### HOW TO COMPLETE THIS TASK
A line below contains "The surface covered", and a later one contains "Folding the sequences". Repeat both, with every line between them, exactly.
======== DATA FOR THIS EXERCISE ========
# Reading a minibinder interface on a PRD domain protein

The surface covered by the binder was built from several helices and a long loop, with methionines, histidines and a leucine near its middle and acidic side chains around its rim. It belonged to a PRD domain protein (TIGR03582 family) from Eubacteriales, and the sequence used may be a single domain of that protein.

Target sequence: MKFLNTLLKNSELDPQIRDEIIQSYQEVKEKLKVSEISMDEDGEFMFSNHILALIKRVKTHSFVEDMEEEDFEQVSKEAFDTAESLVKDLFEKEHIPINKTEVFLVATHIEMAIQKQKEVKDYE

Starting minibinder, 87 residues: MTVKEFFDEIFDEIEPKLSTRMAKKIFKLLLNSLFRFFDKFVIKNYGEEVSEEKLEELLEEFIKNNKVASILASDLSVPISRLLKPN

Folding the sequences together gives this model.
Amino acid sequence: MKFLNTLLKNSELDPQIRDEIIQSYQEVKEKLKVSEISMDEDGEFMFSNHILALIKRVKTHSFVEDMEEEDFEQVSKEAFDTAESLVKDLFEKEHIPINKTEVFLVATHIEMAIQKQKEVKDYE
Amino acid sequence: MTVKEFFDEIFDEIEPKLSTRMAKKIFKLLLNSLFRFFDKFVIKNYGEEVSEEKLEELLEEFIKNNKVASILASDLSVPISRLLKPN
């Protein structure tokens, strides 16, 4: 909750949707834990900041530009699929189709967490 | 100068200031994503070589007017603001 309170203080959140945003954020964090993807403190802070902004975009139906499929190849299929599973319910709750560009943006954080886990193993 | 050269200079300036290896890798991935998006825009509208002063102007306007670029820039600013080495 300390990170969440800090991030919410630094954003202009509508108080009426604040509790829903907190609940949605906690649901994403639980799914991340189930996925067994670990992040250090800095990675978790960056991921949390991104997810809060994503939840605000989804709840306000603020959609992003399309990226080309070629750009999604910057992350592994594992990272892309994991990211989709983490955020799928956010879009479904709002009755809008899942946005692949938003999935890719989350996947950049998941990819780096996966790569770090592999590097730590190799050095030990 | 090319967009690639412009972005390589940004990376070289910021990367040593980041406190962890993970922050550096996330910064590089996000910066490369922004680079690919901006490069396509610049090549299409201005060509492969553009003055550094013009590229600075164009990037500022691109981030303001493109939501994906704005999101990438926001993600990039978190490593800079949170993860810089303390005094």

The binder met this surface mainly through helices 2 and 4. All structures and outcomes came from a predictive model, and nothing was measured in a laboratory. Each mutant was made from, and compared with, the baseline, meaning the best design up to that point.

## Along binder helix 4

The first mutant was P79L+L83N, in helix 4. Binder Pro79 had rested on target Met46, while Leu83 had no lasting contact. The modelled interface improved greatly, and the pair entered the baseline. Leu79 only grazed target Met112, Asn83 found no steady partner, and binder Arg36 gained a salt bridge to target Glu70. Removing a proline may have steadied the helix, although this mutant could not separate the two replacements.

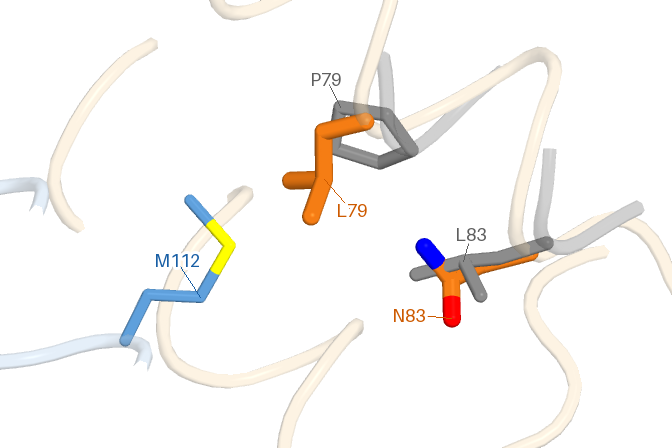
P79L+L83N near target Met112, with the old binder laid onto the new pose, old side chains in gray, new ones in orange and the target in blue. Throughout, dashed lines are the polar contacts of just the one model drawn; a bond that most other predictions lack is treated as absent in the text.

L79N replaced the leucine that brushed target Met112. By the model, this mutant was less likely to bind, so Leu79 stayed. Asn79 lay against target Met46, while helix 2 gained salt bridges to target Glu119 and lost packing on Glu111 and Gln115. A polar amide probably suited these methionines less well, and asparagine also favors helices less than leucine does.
========
### WRITTEN RESPONSE
The surface covered by the binder was built from several helices and a long loop, with methionines, histidines and a leucine near its middle and acidic side chains around its rim. It belonged to a PRD domain protein (TIGR03582 family) from Eubacteriales, and the sequence used may be a single domain of that protein.

Target sequence: MKFLNTLLKNSELDPQIRDEIIQSYQEVKEKLKVSEISMDEDGEFMFSNHILALIKRVKTHSFVEDMEEEDFEQVSKEAFDTAESLVKDLFEKEHIPINKTEVFLVATHIEMAIQKQKEVKDYE

Starting minibinder, 87 residues: MTVKEFFDEIFDEIEPKLSTRMAKKIFKLLLNSLFRFFDKFVIKNYGEEVSEEKLEELLEEFIKNNKVASILASDLSVPISRLLKPN

Folding the sequences together gives this model.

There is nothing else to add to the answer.